Nearly eight years later, and she wanted to bring it up now.
“I chalked all of it up to the fact that maybe I didn’t want to know what happened, or that you thought it was in my best interest, but you just left me.” She crossed her arms over her chest, like she was protecting herself. We’d gone so long since that Fourth of July, and not once did either one of us push to talk about it. It was the unspoken thing that we both knew would stay between us. She didn’t need to know how much more had happened that night, only that it was cleaned up. There were no repercussions for her or an aftermath of any kind. I protected her in the best and only ways I knew how—negotiated, made a deal, and handled it.
Reaching up, I touched her eyebrow, brushing my thumb over the long white line that cut through it—it was the exact spot she had bled from when I found her.
“I left you there so I could fix it,” I said as her fingers moved to graze my chest. It felt like she was pushing me away as much as she maybe wanted me closer. I couldn’t tell.
“Don’t,” she whispered, and I cleared my throat and stepped back. She raised her chin and looked me in the eye, just as Laney and Grant came whizzing by from an aisle of empty tents. They looked like they’d just fooled around and, truthfully, I hoped they were good and distracted, because I didn’t want either of them overhearing this conversation.

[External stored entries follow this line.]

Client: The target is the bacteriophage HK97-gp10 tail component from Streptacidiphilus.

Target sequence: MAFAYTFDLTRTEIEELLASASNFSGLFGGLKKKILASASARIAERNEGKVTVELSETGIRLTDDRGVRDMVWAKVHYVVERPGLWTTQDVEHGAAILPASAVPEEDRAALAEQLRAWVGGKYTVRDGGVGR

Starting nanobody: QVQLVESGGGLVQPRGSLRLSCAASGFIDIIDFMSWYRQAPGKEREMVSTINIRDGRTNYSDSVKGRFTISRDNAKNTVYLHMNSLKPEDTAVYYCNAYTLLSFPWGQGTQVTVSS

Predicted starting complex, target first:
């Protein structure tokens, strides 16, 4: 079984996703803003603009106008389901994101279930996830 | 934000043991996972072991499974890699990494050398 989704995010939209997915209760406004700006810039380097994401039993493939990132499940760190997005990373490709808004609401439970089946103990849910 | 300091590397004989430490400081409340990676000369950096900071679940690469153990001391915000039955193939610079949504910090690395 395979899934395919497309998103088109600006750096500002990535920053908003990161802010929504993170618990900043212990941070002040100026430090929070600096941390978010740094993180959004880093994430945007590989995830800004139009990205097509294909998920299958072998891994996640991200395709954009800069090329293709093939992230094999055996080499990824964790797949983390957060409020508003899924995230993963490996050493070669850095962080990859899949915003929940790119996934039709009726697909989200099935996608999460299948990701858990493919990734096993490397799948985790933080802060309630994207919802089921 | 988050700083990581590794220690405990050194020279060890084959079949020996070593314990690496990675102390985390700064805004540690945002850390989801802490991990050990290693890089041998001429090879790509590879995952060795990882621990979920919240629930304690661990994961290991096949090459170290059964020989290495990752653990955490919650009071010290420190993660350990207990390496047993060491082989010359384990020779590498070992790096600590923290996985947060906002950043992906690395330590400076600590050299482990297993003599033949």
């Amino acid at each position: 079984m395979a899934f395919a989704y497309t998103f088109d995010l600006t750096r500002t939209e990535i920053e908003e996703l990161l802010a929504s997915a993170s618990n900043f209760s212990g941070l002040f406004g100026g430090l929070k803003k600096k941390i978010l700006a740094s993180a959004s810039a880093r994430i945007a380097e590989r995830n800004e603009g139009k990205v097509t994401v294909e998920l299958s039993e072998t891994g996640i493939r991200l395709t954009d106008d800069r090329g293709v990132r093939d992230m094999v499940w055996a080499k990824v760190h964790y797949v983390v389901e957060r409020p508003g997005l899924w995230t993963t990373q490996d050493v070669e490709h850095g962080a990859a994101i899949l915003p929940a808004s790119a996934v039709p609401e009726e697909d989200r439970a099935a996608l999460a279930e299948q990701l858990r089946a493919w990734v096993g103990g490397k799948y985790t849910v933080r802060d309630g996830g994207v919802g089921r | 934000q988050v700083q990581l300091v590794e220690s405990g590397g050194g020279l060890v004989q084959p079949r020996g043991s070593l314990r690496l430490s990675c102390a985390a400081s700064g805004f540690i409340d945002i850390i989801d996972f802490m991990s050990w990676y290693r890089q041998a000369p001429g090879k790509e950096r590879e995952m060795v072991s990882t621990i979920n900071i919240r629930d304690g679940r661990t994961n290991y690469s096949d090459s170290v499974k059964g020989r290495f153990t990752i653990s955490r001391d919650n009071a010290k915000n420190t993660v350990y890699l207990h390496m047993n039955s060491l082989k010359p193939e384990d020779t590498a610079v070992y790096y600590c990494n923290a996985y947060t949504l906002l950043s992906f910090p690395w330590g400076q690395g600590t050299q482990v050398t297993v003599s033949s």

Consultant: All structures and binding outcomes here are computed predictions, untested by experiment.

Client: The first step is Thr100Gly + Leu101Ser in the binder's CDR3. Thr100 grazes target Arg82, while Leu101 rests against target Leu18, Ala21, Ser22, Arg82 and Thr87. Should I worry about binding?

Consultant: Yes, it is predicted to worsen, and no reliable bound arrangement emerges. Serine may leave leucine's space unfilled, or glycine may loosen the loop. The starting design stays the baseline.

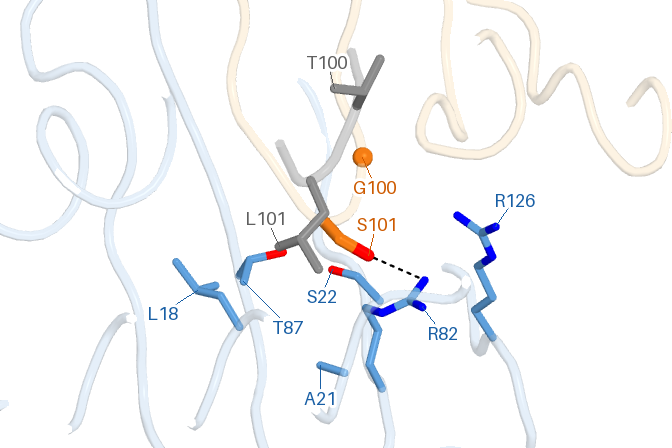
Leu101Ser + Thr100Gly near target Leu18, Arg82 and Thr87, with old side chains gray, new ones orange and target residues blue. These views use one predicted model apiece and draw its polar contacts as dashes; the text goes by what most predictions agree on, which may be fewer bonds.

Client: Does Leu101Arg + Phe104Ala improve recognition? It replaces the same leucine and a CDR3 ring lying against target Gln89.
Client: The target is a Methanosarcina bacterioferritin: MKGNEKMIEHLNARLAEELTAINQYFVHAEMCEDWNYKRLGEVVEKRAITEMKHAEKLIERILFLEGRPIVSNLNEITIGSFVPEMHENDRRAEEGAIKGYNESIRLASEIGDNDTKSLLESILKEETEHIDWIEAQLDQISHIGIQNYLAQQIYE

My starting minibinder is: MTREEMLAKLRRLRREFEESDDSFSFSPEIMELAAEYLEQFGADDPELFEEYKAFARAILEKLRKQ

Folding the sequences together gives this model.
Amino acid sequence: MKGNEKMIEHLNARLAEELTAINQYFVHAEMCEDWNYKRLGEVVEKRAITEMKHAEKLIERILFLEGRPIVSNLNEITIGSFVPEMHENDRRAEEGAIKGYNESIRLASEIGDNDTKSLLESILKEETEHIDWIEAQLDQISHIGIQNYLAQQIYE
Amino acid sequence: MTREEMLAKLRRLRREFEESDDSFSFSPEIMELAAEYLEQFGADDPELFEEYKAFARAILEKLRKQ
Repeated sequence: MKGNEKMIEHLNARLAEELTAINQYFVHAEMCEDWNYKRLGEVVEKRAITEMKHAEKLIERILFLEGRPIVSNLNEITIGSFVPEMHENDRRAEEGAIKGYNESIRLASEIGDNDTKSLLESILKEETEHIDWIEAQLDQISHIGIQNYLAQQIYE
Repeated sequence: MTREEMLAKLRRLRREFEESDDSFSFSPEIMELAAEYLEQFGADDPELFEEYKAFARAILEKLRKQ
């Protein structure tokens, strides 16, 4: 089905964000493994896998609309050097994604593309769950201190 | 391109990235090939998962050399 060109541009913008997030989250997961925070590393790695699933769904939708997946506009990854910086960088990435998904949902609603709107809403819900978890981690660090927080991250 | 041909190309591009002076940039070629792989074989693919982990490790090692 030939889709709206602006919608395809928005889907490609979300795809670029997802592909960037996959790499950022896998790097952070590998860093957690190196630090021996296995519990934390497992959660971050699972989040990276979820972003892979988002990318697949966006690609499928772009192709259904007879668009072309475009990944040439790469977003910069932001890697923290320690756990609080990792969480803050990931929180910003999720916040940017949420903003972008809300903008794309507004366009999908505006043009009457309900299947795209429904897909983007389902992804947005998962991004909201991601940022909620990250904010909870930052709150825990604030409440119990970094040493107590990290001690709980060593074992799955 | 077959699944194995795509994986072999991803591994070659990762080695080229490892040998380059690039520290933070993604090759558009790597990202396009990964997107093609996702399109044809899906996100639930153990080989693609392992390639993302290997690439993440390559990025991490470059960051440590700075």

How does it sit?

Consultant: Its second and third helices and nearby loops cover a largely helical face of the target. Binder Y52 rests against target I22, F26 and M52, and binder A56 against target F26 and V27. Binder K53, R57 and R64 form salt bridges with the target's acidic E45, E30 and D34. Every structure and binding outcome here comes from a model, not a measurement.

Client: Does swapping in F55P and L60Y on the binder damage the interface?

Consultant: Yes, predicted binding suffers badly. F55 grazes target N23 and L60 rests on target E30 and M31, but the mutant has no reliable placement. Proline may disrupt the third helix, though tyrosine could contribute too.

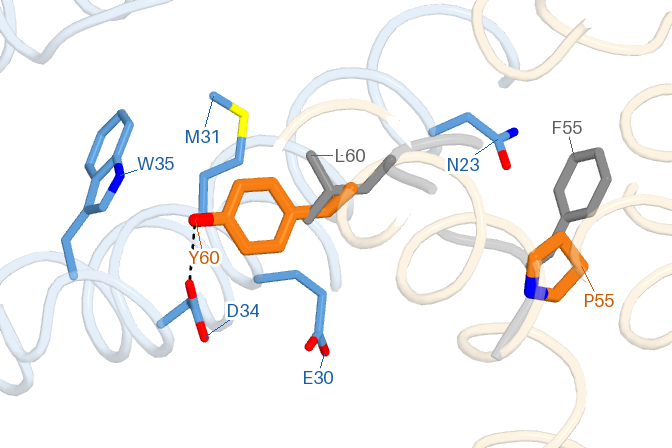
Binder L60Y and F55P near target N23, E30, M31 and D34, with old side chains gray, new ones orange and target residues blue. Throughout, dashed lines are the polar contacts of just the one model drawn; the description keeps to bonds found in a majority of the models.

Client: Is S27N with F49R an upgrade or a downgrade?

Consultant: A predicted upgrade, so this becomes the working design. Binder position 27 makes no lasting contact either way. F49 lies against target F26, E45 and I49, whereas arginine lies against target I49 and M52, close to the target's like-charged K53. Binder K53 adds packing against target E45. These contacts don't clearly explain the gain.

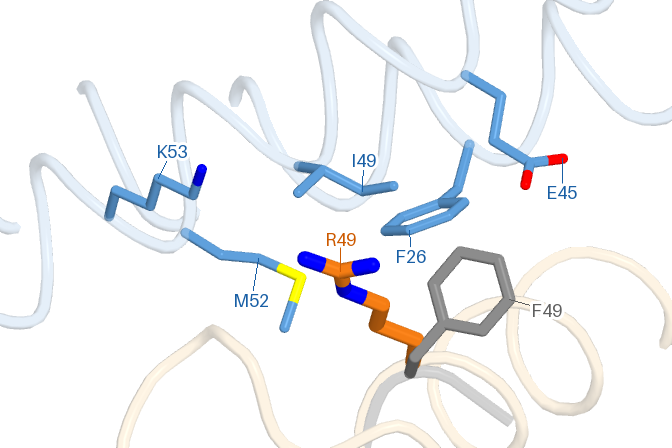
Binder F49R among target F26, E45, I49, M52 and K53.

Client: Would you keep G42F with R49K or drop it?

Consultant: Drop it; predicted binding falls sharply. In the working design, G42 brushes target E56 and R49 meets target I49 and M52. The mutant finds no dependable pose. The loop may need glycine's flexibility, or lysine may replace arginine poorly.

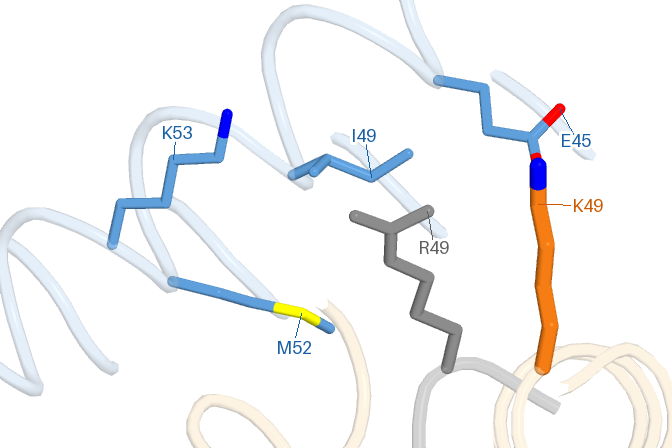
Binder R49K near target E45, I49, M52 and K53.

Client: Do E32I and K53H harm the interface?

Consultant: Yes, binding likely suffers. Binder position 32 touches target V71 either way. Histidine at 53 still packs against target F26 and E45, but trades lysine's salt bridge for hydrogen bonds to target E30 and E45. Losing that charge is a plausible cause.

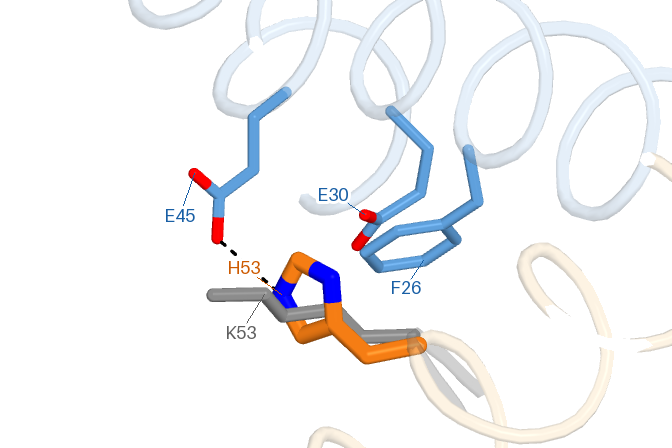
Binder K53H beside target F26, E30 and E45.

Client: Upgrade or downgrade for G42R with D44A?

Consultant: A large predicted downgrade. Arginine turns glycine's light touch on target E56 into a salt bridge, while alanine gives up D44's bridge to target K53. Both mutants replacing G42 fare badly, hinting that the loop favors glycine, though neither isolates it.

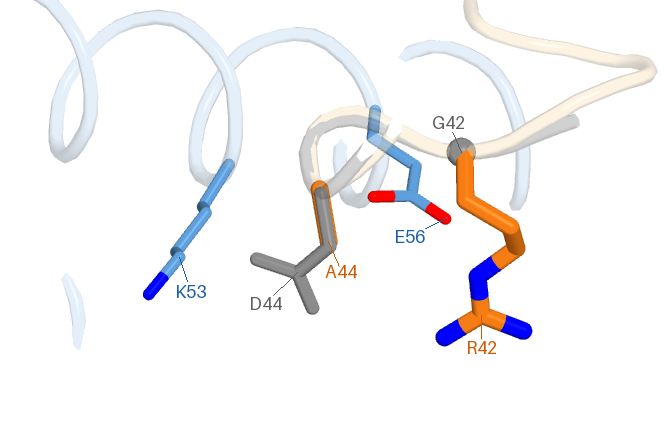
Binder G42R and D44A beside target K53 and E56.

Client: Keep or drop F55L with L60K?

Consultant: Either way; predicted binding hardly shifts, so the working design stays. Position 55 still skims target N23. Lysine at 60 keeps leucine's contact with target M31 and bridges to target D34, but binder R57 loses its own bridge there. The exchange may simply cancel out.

“You left me there, and then everything changed. At least for me. And now I’m watching people find second chances and stolen moments with someone they care about, and the only thing I can think is that you make me feel safe. But I have no idea what you did or why you would even want to...”
I did what I did best. I stayed quiet. Even if the truth of how I felt for her lingered at the tip of my tongue.
“You’re just going to ignore me, then?”
She walked away when I didn’t give her more.
What she never realized is, I couldn’t ignore that woman, no matter how hard I tried.
The first time I noticed her scar was that Fourth of July, the same one when Grant was falling hard for Laney. I had worked so hard to stay away from her, and in that moment, that night, I hated myself for not knowing about that fucking scar.
I put the knife down, wipe my hands on the dishcloth next to me, and turn just slightly. My arm grazes her leg as I move to stand in front of her. And without even asking, her legs widen just enough to make space for me to stand between them. It isn’t entirely necessary, but I do it anyway, reaching around to the other side of her to grab the bottle of bourbon she took down.
She watches the move, her mouth full, chewing a massive strawberry. Swallowing roughly, I think better of it and take a small step back. Space always does me favors in moments that I can’t properly manage. And staring at her mouth, this close, for any longer, isn’t manageable.
“This was the only bottle that Griz spent time making and perfecting with the design team.” I glance at her as she watches me. “He doesn’t usually do that. He always said—” I change my tone to make it sound more like him. “It doesn’t matter what it’s in, as long as what’s in it is good.” Smiling, I turn the bottle over in my hand. “He spent weeks with our design team on the bottle shape and the extra materials. It was just after Shelby died.” He did a whole lot of things differently after Faye’s mother was no longer around.